There are over a hundred labs working on a vaccine treatment alone, so we decided to focus on something few others are working on. Following the experimental procedure established by Frizzle et al., 1989 (with influence from the groundbreaking work of Fleischer et al., 1966 and the replication study by Dante, Finnell and Spielberg, 1987), we decided to train a crew of four to operate our submersible research vessel, to shrink it to microscopic size, inject it into the bloodstream of a COVID-positive patient, have the team mutate the coronavirus into a harmless but robust form, and then encourage the spread of that form, hoping that it out-competes the deadly form. This is a dangerous, ambitious plan, but we felt it was the right strategy for our lab.

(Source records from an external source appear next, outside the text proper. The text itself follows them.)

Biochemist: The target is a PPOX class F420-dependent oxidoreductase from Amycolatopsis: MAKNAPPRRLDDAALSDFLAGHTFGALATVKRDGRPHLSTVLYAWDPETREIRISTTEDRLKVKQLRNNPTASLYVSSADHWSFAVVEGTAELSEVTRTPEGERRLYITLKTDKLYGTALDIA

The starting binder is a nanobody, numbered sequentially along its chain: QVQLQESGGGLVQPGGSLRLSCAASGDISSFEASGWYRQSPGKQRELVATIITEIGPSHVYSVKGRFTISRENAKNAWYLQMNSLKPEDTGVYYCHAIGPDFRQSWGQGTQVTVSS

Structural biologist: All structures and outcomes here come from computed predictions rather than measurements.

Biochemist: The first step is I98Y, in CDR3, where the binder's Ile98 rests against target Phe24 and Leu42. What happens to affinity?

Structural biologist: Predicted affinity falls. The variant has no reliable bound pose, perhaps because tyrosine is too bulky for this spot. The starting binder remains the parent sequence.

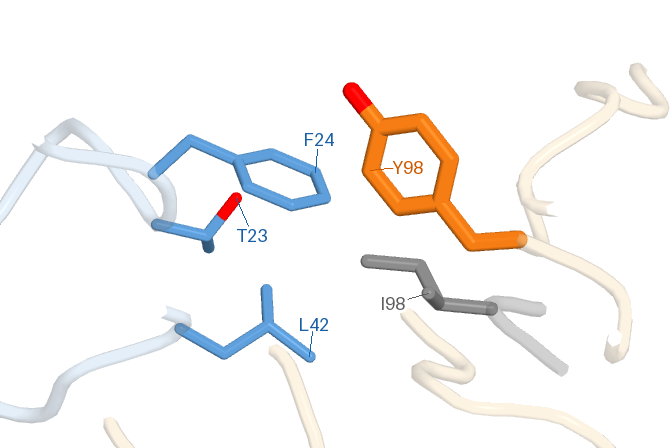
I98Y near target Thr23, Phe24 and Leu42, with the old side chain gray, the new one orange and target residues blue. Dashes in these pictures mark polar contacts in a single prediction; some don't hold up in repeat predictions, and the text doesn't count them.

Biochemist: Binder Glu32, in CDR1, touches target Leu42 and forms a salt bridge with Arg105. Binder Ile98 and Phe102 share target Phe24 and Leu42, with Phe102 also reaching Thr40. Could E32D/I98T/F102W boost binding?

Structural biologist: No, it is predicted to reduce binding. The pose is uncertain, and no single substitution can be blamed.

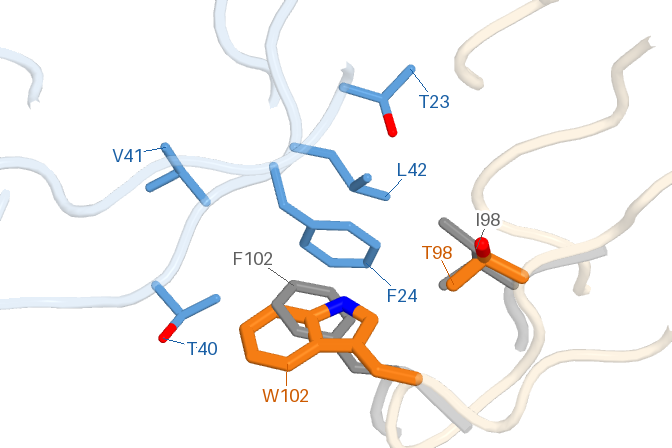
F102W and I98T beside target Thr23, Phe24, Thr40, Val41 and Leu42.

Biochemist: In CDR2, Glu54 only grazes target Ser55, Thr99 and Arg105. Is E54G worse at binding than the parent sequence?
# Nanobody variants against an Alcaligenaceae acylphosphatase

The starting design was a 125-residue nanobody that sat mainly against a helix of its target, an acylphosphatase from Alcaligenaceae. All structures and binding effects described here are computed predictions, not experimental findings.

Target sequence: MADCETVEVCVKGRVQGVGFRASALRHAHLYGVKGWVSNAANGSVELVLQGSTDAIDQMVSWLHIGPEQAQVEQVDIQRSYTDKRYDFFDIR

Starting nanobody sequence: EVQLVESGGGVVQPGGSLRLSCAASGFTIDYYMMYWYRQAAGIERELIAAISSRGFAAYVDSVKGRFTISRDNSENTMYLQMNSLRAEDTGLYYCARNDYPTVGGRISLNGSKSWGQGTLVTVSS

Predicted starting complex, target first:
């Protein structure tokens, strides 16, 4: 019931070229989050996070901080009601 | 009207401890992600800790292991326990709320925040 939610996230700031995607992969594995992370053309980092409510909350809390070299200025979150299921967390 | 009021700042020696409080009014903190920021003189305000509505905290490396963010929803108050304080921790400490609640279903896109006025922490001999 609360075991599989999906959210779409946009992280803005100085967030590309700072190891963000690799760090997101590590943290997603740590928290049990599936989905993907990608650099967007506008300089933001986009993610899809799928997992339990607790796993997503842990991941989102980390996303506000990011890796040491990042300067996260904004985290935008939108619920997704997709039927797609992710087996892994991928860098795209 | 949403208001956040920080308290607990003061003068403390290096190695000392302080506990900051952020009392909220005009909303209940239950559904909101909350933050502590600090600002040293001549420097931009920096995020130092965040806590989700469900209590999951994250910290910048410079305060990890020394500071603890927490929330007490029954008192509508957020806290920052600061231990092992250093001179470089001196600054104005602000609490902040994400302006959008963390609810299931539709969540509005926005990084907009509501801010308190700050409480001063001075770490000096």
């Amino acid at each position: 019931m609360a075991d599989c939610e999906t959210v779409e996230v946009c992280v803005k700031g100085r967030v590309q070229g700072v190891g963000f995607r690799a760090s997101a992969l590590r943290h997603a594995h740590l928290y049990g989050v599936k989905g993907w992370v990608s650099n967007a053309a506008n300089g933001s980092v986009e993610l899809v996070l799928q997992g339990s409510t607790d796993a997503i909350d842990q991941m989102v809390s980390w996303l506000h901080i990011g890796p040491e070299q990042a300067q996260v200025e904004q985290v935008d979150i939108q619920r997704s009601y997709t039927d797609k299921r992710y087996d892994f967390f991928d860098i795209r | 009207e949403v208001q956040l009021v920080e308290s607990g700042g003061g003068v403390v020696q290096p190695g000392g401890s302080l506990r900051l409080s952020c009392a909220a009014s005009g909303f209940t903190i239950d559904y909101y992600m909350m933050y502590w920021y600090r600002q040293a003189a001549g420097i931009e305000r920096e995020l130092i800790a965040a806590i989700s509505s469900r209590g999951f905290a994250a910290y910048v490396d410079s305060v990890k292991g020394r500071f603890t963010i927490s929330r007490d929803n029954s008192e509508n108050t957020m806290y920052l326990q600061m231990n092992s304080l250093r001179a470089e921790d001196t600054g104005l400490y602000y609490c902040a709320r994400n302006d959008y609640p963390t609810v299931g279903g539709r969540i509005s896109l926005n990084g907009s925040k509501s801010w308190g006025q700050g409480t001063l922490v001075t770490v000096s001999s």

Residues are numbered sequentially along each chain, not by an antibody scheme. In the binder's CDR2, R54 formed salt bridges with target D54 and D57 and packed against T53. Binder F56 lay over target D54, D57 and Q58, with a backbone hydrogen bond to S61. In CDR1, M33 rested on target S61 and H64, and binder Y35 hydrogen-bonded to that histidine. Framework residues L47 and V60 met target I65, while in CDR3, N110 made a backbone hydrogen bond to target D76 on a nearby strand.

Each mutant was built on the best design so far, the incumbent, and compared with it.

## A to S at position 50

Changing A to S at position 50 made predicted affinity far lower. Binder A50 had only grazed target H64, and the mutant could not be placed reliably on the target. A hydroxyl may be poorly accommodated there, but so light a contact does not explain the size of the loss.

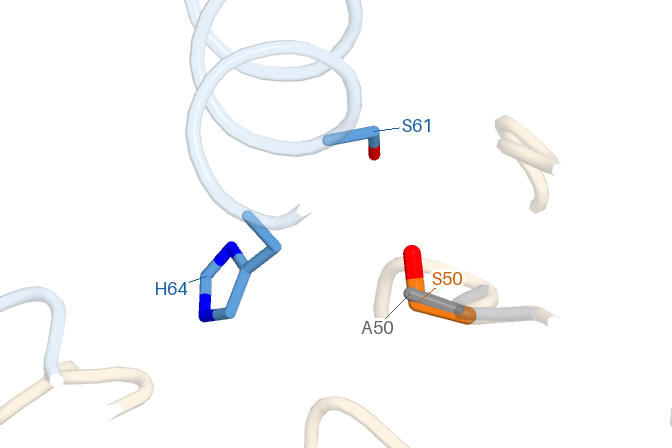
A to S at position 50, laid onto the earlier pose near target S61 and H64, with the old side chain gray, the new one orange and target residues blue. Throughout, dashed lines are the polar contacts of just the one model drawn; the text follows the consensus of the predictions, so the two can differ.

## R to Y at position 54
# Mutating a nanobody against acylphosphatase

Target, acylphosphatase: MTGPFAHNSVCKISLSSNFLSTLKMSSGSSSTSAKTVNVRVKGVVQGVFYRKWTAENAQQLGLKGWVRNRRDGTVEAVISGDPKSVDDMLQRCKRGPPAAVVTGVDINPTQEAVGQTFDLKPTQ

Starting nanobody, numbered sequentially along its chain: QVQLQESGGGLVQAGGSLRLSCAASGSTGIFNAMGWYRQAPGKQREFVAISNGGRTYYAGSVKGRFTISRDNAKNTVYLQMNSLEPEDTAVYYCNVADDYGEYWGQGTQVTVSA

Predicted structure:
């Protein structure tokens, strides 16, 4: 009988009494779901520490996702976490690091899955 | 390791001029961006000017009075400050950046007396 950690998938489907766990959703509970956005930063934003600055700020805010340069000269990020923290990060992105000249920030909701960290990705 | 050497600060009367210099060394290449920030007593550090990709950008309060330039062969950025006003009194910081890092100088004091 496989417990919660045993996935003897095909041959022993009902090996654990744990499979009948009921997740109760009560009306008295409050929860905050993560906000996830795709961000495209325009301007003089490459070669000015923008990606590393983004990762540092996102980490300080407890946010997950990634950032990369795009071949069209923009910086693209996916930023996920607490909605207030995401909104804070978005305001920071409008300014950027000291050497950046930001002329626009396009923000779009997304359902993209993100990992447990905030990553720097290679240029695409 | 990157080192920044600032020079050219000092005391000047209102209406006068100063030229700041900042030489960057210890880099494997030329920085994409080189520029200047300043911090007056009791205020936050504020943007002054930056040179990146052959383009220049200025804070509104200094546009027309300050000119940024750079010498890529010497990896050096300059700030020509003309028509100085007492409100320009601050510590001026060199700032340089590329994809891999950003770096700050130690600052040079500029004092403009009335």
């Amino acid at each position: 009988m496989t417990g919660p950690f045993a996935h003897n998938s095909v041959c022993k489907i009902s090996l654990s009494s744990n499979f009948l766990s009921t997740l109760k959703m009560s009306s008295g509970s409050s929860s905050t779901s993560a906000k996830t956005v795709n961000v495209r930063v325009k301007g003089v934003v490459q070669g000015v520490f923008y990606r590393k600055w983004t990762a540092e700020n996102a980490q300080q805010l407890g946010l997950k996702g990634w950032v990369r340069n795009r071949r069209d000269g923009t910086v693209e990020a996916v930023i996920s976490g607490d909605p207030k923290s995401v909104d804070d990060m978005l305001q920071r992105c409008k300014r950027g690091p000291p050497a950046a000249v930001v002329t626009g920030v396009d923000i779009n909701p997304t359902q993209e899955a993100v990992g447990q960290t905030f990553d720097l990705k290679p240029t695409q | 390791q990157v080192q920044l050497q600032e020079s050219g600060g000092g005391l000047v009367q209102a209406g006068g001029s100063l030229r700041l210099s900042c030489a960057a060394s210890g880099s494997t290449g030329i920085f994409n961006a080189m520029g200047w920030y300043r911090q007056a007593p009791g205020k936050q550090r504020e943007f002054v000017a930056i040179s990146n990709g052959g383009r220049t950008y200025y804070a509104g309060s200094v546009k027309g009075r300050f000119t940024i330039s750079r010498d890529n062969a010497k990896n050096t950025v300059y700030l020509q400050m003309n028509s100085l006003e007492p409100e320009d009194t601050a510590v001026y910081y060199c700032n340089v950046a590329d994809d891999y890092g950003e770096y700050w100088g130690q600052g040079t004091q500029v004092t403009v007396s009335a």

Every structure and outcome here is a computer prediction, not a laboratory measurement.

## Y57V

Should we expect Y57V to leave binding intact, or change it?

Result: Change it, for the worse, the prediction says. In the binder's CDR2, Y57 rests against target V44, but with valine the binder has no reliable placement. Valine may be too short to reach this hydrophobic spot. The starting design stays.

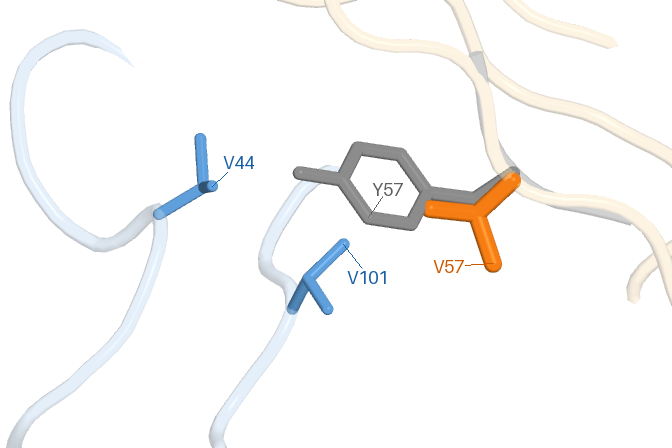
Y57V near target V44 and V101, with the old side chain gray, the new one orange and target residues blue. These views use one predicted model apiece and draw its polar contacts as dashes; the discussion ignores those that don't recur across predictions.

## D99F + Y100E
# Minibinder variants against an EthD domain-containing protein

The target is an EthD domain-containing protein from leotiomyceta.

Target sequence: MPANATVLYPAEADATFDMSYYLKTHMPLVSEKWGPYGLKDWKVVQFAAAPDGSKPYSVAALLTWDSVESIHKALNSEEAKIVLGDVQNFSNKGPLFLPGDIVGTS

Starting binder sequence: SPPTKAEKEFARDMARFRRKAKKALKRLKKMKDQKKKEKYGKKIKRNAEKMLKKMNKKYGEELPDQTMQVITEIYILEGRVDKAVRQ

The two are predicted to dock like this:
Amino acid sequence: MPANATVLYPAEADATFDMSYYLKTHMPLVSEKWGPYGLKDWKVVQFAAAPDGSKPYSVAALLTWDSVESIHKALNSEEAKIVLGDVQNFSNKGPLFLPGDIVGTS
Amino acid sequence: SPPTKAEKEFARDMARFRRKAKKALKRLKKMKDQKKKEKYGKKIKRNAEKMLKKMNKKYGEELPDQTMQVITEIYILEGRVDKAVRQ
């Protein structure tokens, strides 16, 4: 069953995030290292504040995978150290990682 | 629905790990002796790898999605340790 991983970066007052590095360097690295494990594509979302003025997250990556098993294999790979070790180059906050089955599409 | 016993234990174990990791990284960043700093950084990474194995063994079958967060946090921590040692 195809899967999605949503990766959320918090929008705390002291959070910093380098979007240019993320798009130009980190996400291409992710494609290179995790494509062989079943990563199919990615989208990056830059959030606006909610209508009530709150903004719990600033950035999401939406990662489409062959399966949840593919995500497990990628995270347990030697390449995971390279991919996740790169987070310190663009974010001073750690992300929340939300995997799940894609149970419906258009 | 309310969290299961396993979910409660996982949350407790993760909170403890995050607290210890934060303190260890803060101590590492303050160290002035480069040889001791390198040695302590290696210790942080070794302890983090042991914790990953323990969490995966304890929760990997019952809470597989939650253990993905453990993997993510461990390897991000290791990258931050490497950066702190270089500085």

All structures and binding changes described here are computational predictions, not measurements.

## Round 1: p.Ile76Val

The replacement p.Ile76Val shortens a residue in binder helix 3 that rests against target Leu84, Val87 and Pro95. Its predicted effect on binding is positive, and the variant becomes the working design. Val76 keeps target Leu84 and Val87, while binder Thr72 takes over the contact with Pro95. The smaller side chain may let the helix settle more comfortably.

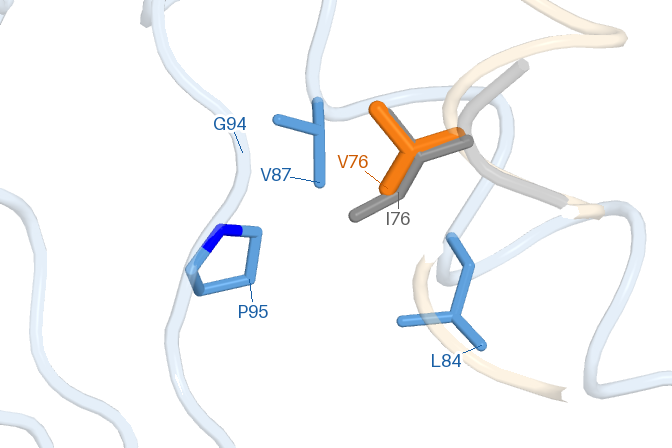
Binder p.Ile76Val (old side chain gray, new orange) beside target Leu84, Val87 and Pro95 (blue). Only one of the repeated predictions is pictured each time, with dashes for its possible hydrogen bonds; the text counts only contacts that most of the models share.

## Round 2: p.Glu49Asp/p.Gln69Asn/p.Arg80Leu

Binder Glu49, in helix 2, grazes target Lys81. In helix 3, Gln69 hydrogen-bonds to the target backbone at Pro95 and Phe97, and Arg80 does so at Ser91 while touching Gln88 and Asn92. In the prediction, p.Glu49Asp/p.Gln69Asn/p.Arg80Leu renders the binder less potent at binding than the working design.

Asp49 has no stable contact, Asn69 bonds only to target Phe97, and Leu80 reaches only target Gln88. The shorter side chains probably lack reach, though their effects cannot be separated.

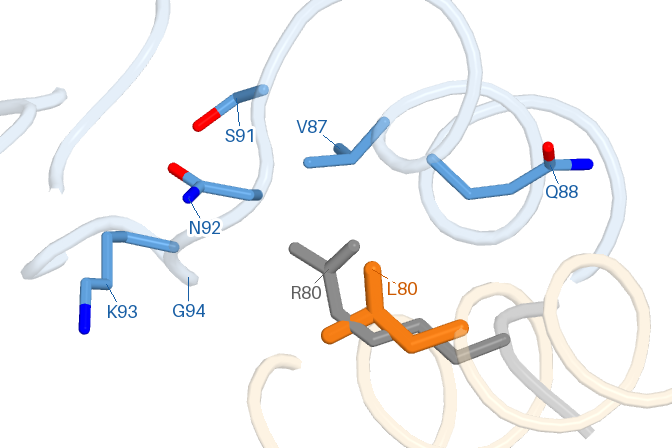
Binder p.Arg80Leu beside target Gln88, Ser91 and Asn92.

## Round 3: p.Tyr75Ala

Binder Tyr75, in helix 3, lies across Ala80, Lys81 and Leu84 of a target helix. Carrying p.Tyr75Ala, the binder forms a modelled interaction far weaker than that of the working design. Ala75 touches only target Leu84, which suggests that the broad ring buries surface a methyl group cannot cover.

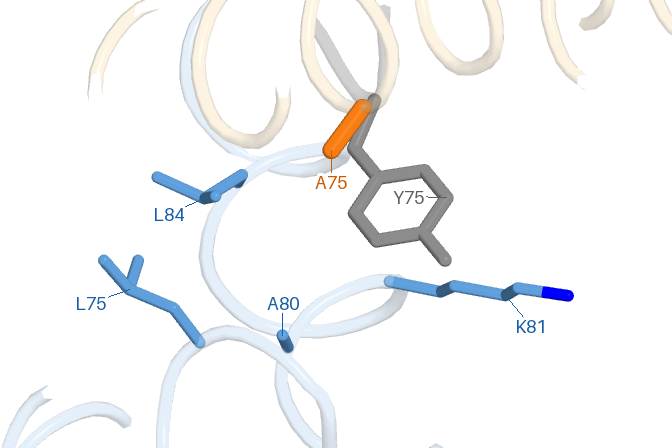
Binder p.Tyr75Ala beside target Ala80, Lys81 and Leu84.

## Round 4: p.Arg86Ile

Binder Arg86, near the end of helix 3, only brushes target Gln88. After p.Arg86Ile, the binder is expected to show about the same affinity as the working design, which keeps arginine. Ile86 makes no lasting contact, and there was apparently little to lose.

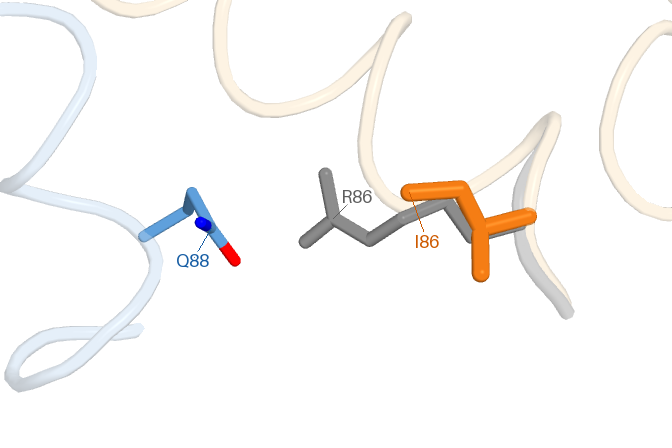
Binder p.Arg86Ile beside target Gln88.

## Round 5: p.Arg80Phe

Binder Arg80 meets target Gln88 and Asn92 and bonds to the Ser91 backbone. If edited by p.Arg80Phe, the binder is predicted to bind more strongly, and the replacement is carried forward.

A short video of the centrifuge training process:
Although much attention is currently on COVID, other areas of research continue. Our first funded proposal in the area of mathematical sciences came from Prof. Luigi Semenzato, and addresses the geometry of non-orthogonal Lego grids. Most Lego constructs appear on an orthogonal grid, with pieces restricted to the horizontal or vertical direction. But it is possible to place pieces in non-orthogonal directions, as long as they obey certain constraints, which this work explores.
Professor S. has assigned the following homework questions:
(1) Prove that the green point at (1, 1) is exactly one unit from the blue line segment that passes through (3, 0) and (0, 4), and that the closest point on the line segment is at a stud.
(2) Show whether or not the blue line segment that starts at (6, 0) and is pushed as far as possible against the neighboring stud fits exactly on to the point at (0, 8). You'll need to know that whereas mathematical line segments have no width, a Lego line segment has a width of 5 units: 3 units for the diameter of the center stud and 1 unit on each side. The distance from the center of one stud to the next is also 5 units. You won't need trigonometry to solve the problem, just geometry of triangles.
(3) Imagine a 1x1 square piece that is placed on any stud on a grid. Can it rotate freely through 360°, or will it hit a neighboring stud? You may need more information.
(4) At what angle to the orthogonal grid are the multicolored grid points? At what angle are the blue and grey line segments that go on top of them?